One of the biggest takeaways

We spent a lot of time. We do it. We spent hours, a couple of hours on this topic

For your core values, not only your core values, how do you bring them to life? What’s it relevant to your culture? I mean, that’s the amazing thing about burning the ships, right? It’s not this generic, it’s your plan, your culture, your

Right. So judge, I just want to, I want to finish up on one other thing when it comes to culture and the relentless newness of it, and we share this in the Bootcamp, we literally put up on the screen of a W2 from one of our employees, uh, ex-employees employees here at the commercial fleet, um, where the guy was making North in the W2 shows that we’ve whited out his social and his name and all that for privacy.
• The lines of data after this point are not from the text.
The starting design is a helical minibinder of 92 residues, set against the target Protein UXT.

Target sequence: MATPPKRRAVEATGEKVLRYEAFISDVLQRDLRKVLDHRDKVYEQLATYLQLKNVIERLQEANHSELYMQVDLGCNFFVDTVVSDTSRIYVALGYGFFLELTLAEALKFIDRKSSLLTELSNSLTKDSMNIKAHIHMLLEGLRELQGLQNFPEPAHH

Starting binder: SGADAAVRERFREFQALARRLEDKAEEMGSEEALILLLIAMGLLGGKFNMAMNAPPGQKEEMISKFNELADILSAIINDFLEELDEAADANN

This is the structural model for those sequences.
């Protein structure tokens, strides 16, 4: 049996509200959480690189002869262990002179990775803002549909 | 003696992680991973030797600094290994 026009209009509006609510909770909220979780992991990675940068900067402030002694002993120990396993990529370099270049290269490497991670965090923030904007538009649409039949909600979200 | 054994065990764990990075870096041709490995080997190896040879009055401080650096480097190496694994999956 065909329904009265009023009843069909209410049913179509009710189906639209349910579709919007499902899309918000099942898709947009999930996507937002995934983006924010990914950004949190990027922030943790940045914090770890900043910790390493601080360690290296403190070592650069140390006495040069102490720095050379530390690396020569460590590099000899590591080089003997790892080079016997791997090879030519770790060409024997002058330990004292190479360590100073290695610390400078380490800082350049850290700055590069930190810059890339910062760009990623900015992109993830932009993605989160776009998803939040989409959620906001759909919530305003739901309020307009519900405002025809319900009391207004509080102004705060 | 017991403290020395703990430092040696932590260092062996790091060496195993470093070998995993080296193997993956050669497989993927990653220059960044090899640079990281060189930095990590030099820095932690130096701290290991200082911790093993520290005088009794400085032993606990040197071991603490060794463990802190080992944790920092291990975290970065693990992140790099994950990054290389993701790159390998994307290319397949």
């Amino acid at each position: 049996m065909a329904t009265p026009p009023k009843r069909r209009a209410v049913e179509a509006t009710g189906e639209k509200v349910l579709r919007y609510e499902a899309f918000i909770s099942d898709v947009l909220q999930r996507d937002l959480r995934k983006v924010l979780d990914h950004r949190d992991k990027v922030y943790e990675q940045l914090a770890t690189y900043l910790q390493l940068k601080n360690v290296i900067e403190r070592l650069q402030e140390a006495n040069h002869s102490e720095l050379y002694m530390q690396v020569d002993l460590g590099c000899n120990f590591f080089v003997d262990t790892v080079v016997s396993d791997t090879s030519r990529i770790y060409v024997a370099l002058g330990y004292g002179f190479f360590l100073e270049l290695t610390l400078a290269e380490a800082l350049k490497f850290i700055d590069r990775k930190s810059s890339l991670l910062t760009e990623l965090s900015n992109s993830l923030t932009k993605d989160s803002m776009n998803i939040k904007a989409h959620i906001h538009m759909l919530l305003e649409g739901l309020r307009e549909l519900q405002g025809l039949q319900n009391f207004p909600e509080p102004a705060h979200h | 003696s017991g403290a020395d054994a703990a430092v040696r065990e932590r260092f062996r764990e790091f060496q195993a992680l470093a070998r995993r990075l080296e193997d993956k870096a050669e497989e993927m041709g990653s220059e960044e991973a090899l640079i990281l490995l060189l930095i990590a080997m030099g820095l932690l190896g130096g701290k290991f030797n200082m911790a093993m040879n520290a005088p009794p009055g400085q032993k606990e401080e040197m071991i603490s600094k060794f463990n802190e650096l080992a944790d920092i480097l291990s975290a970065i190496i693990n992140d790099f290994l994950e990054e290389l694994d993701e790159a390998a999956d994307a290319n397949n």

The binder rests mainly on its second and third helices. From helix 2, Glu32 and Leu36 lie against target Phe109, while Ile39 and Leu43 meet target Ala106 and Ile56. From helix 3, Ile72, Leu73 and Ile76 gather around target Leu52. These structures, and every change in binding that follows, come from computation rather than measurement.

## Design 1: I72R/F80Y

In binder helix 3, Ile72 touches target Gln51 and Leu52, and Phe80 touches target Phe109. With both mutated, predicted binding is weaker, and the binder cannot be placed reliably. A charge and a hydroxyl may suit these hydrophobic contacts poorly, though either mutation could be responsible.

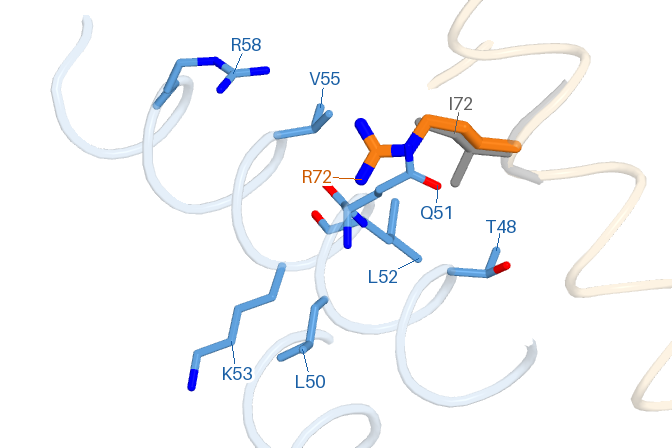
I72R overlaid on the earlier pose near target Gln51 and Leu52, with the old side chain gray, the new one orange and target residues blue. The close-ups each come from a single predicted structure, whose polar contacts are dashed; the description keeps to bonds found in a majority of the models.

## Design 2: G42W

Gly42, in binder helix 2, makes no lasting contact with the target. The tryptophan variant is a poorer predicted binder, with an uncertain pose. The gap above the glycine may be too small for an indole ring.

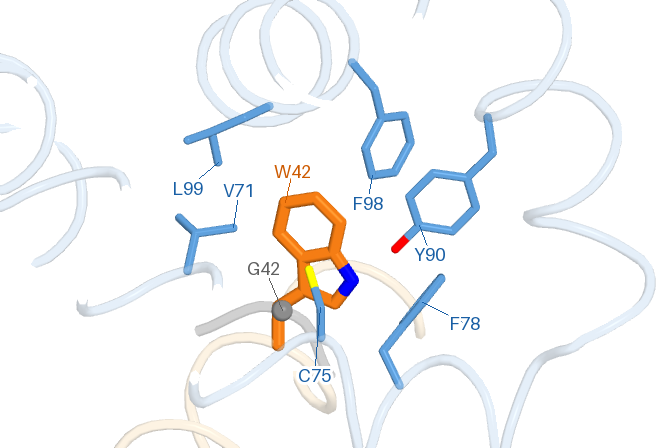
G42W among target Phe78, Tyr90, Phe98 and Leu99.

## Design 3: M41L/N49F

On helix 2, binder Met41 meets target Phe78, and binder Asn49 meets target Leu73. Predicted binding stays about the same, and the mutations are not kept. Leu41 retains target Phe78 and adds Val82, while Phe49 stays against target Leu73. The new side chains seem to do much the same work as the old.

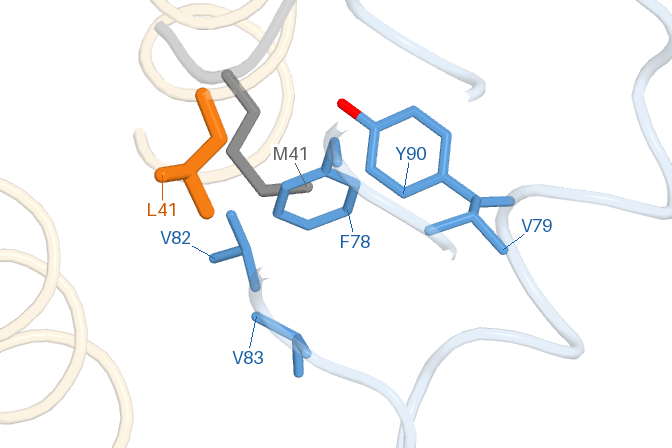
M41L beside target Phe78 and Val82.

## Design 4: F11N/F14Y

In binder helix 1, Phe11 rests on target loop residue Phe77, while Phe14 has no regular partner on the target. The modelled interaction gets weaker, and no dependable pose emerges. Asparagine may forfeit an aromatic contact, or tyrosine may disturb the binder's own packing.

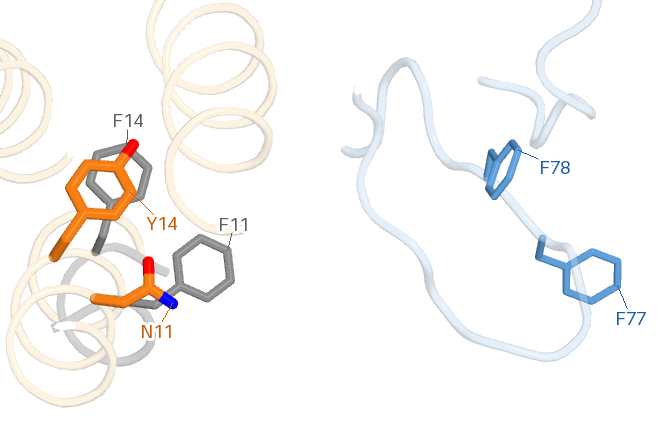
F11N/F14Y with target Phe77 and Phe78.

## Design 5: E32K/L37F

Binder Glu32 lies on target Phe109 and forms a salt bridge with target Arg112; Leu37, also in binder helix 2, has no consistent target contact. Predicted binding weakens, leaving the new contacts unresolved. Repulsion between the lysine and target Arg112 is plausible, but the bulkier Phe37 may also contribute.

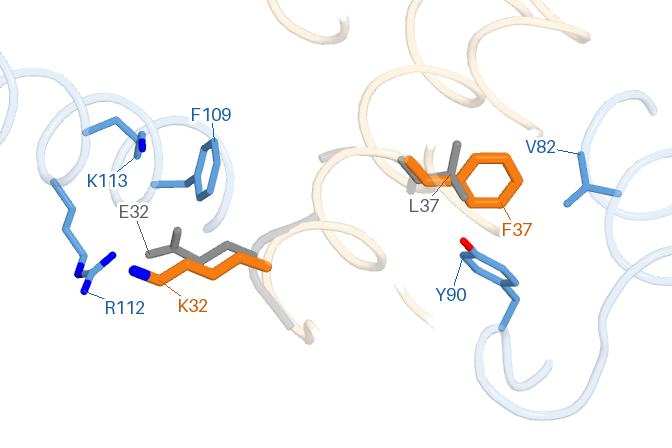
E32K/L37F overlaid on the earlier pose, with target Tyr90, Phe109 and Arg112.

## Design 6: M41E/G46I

But we show the actual W2 in which he was making North of $500,000 in personal income. So you can figure out how much that is to the company. And we parted ways because he just would not come on board with it.

Yeah, no, it was probably one of the best decisions you’ve ever done because then the other people that were aligned go, dude,

This is a whole,

Well, not only did they let that guy go, but this means something. This is for real like this isn’t shit on a wall. This is, this is how we do it here.

Because once you do it, you will be tested. Especially if you do it after the fact, that’s why, if we can help you in your startup phase, are you just getting going in your small before you’re scaling with speed, get this shit right? Cause it’s much harder to do afterward, right? Yeah. You will be tested, but you will be tested on your relentlessness to the culture sooner or later and maybe multiple times and you’re going to have to do it. And that’s one of the things that we, we try to give that ultimate layer of transparency at burned, the ships where, you know, we go so far as to show you this guy’s W2 privately, but we show you the actual numbers to say, this is an example of a half, a million-dollar decision that proves relentlessness to the value system and the culture of your company. So it’s amazing. It’s awesome. Um, we could go, we do, we could spend days on this topic, but we ain’t. We only spend at Z. What’s our timeline on this one? Where are we? 30 minutes in 30. So we’re 30 minutes in and we’re going to leave you with that today. Cause

I hope you’re coming away from today’s podcast. And you’re saying I gotta get a handle on this thing.

Paint the damn walls, clean the office,

Go steam, clean the carpet.

When you walk into your current environment, are you happy? Even if it’s your home office, does it motivate you? Does it inspire you? Does it make you better? Can you get better in your environment? The answer is no.

Fix it, fix it now. All right buddy. As you always say, make it happen. We’ll see y’all down the road. Take care and make it happen.